* **Problem description**
Among the records below, find each line that includes the string "SKEKEIKKIKKRIKFLDELLEKIDKHAEKKKKEYEKGNIVAAYYYLGFLIFKIMVEIAKEKLEKKLKKLEK" and copy it.

(Data items)
/---

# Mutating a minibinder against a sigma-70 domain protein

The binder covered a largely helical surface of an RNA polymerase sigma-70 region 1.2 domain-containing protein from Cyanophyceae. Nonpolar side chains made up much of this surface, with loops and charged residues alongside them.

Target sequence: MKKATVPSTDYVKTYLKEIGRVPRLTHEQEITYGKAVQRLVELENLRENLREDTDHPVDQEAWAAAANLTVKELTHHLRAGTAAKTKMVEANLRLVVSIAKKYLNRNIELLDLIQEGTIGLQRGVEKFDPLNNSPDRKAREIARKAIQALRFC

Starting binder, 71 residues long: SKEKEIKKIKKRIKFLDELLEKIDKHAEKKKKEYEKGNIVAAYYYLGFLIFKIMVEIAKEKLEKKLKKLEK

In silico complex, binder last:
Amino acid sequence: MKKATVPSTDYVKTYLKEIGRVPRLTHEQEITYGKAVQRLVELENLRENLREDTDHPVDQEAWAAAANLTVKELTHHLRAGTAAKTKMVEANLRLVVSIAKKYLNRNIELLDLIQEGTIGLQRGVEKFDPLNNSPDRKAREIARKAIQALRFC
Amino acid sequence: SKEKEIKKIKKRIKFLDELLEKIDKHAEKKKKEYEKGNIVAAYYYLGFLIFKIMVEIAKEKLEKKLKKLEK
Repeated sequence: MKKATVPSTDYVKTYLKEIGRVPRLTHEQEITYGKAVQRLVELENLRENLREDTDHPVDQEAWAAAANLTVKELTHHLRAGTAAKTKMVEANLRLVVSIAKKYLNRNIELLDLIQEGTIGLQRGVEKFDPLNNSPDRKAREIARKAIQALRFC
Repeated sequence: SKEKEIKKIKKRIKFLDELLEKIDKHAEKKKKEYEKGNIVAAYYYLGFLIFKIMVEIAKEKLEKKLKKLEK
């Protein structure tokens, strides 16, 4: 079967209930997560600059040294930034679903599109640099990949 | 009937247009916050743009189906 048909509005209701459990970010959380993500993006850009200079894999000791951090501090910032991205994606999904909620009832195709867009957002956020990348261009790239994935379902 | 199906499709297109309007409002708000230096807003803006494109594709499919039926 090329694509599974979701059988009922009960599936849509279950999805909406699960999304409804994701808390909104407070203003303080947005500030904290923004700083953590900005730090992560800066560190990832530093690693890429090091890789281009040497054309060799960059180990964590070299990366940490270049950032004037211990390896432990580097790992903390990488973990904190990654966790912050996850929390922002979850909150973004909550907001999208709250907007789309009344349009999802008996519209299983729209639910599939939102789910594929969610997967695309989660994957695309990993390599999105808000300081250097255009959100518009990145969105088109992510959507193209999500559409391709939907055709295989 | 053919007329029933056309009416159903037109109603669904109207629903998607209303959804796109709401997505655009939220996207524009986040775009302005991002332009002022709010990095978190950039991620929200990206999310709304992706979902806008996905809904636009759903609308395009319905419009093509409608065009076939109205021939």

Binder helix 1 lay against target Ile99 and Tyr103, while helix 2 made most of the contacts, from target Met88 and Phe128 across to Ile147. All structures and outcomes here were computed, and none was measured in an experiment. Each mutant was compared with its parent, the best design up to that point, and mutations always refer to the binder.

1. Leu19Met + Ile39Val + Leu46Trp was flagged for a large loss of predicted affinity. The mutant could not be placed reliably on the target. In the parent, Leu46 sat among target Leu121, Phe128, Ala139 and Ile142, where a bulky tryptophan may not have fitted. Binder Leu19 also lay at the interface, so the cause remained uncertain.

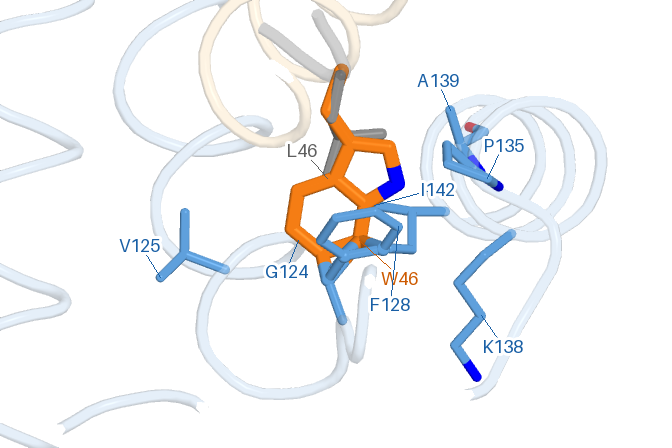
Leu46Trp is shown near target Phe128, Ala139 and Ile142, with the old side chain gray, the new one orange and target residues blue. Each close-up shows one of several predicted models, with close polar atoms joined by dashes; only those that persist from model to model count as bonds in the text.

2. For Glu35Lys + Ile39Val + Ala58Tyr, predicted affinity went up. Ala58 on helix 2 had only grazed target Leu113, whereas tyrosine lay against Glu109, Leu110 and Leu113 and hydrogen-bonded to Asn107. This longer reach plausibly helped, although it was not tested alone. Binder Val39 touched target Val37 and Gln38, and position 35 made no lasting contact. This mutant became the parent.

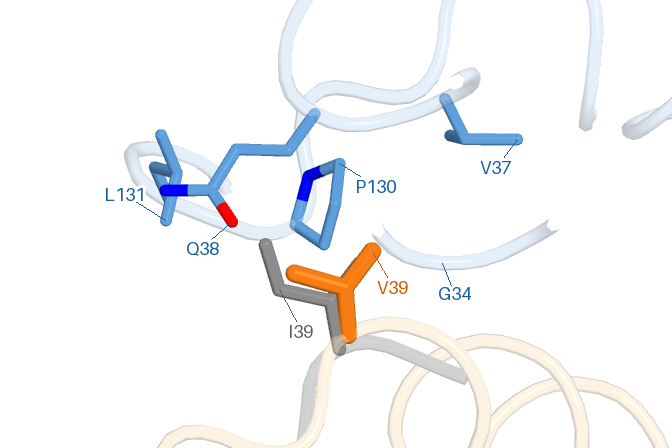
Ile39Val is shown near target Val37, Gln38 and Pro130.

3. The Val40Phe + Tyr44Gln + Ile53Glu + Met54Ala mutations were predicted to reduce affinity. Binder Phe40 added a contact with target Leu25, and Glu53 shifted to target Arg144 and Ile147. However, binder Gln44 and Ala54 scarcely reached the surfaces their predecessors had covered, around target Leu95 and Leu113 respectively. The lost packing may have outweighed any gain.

\---

* **Task output**
Starting binder, 71 residues long: SKEKEIKKIKKRIKFLDELLEKIDKHAEKKKKEYEKGNIVAAYYYLGFLIFKIMVEIAKEKLEKKLKKLEK
Amino acid sequence: SKEKEIKKIKKRIKFLDELLEKIDKHAEKKKKEYEKGNIVAAYYYLGFLIFKIMVEIAKEKLEKKLKKLEK
Repeated sequence: SKEKEIKKIKKRIKFLDELLEKIDKHAEKKKKEYEKGNIVAAYYYLGFLIFKIMVEIAKEKLEKKLKKLEK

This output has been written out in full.